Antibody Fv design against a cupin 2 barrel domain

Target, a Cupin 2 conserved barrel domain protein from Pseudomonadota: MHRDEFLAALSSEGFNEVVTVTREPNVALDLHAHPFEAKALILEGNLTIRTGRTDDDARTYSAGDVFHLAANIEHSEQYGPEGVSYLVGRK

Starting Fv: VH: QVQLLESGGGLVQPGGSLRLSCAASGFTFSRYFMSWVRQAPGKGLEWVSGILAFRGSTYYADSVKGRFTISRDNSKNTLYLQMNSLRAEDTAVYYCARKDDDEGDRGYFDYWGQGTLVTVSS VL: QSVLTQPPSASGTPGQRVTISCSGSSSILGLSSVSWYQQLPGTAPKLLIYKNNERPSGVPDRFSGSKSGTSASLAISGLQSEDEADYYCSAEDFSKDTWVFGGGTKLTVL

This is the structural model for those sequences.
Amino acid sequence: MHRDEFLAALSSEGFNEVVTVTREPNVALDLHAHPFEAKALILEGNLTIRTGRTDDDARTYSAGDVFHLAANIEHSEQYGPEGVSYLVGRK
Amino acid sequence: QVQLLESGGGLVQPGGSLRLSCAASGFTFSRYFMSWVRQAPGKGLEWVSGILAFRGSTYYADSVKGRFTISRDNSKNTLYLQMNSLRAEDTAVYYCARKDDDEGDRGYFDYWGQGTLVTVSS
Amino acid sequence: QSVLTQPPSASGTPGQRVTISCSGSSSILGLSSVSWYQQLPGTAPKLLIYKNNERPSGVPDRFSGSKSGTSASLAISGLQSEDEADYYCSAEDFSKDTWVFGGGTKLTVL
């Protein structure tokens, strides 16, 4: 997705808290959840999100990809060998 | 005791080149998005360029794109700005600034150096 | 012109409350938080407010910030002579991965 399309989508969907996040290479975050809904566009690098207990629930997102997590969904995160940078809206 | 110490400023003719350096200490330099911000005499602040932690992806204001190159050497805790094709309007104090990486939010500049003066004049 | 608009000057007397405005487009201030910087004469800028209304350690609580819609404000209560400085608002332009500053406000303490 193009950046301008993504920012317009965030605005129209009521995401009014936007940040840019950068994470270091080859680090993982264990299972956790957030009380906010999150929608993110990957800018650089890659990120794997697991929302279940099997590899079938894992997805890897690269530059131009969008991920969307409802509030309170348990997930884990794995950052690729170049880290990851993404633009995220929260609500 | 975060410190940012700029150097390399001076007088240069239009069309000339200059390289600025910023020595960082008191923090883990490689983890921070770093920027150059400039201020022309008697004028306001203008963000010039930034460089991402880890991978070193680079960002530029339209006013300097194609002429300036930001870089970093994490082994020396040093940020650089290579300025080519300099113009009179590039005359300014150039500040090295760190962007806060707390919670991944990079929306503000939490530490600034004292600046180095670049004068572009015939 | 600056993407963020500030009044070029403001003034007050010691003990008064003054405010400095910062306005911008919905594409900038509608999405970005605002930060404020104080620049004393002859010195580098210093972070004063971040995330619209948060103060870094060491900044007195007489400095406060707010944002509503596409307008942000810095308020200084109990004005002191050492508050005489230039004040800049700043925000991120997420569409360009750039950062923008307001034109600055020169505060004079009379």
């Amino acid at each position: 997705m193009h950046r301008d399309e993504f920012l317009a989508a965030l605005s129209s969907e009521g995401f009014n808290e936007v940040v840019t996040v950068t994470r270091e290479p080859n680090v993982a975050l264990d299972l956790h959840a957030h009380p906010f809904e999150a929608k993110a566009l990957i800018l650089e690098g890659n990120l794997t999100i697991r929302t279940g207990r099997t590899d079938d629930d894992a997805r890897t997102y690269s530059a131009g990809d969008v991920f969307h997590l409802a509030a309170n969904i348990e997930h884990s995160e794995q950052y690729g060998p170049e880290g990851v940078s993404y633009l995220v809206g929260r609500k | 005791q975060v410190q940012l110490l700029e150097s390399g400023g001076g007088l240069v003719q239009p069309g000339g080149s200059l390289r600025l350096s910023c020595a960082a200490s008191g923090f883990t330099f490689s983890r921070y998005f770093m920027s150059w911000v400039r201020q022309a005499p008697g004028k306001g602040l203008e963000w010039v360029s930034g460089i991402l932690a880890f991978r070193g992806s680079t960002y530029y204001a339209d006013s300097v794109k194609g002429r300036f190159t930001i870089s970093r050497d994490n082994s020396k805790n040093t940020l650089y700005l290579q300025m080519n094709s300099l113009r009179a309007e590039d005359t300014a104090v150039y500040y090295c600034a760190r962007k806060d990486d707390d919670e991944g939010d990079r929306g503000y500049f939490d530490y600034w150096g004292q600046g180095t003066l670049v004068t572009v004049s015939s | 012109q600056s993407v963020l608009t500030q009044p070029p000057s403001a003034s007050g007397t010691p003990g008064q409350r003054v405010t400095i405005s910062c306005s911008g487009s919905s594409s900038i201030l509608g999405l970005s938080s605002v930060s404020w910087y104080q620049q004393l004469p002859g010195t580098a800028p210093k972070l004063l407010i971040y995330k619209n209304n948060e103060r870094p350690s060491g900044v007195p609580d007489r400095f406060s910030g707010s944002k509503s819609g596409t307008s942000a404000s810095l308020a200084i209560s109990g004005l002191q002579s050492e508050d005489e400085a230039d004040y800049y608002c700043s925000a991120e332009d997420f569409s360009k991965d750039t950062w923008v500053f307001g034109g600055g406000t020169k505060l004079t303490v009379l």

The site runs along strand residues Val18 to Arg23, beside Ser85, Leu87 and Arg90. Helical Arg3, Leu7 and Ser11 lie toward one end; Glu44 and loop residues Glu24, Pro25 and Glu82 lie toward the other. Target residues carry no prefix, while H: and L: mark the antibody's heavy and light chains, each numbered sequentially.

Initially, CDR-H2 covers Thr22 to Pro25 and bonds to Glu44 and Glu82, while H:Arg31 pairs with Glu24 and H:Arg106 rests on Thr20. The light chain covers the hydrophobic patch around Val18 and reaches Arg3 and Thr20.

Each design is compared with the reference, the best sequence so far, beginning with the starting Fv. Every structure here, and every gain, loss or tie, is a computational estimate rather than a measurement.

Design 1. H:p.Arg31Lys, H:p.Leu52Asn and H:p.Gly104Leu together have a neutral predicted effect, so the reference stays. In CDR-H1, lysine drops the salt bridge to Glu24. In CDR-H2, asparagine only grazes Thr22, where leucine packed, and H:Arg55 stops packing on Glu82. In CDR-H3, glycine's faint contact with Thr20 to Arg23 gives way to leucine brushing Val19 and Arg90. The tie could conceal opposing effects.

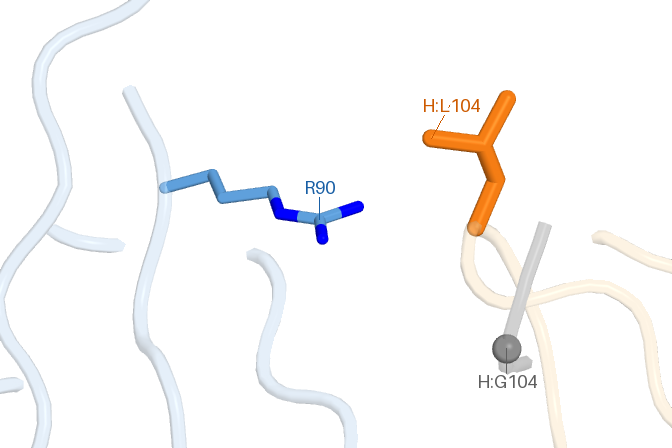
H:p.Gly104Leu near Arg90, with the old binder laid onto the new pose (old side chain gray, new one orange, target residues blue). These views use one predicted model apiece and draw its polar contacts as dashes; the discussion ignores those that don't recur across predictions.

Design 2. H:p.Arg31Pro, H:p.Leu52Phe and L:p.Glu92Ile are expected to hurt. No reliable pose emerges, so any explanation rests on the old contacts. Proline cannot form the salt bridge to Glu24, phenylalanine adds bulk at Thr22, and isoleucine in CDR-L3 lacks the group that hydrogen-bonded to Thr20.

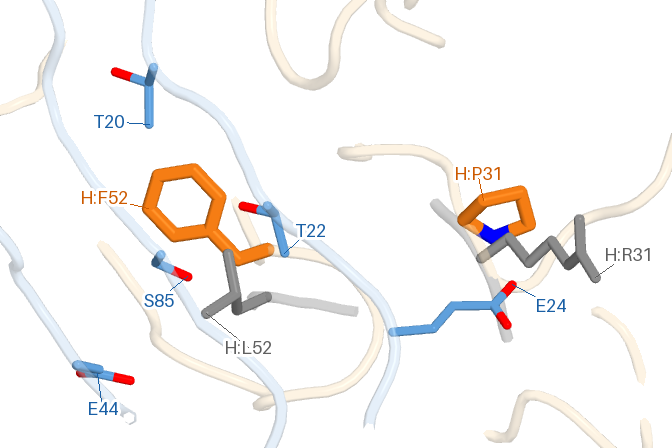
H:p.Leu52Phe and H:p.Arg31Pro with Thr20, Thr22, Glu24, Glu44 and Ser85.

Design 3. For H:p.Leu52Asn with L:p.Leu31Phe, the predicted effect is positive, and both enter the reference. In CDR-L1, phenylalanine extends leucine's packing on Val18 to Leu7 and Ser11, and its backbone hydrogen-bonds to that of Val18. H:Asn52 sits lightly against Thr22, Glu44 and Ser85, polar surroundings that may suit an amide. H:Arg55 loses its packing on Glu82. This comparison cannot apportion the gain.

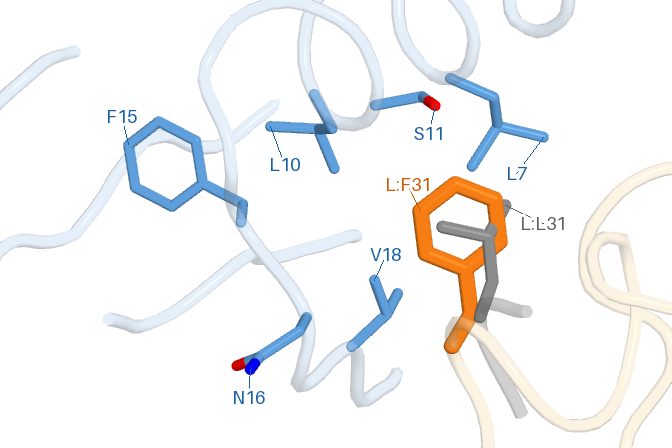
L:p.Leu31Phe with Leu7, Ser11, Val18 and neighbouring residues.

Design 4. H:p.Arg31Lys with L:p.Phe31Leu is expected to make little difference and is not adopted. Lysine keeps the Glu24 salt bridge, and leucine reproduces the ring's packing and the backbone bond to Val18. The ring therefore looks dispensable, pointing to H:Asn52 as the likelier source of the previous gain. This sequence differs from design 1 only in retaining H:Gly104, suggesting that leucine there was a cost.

══════════════════════════════

■ **Required work**: Everything from the first line of the data through the line containing "Target, a Cupin" should be echoed exactly. Add nothing.

■ **Task output**:
Antibody Fv design against a cupin 2 barrel domain

Target, a Cupin 2 conserved barrel domain protein from Pseudomonadota: MHRDEFLAALSSEGFNEVVTVTREPNVALDLHAHPFEAKALILEGNLTIRTGRTDDDARTYSAGDVFHLAANIEHSEQYGPEGVSYLVGRK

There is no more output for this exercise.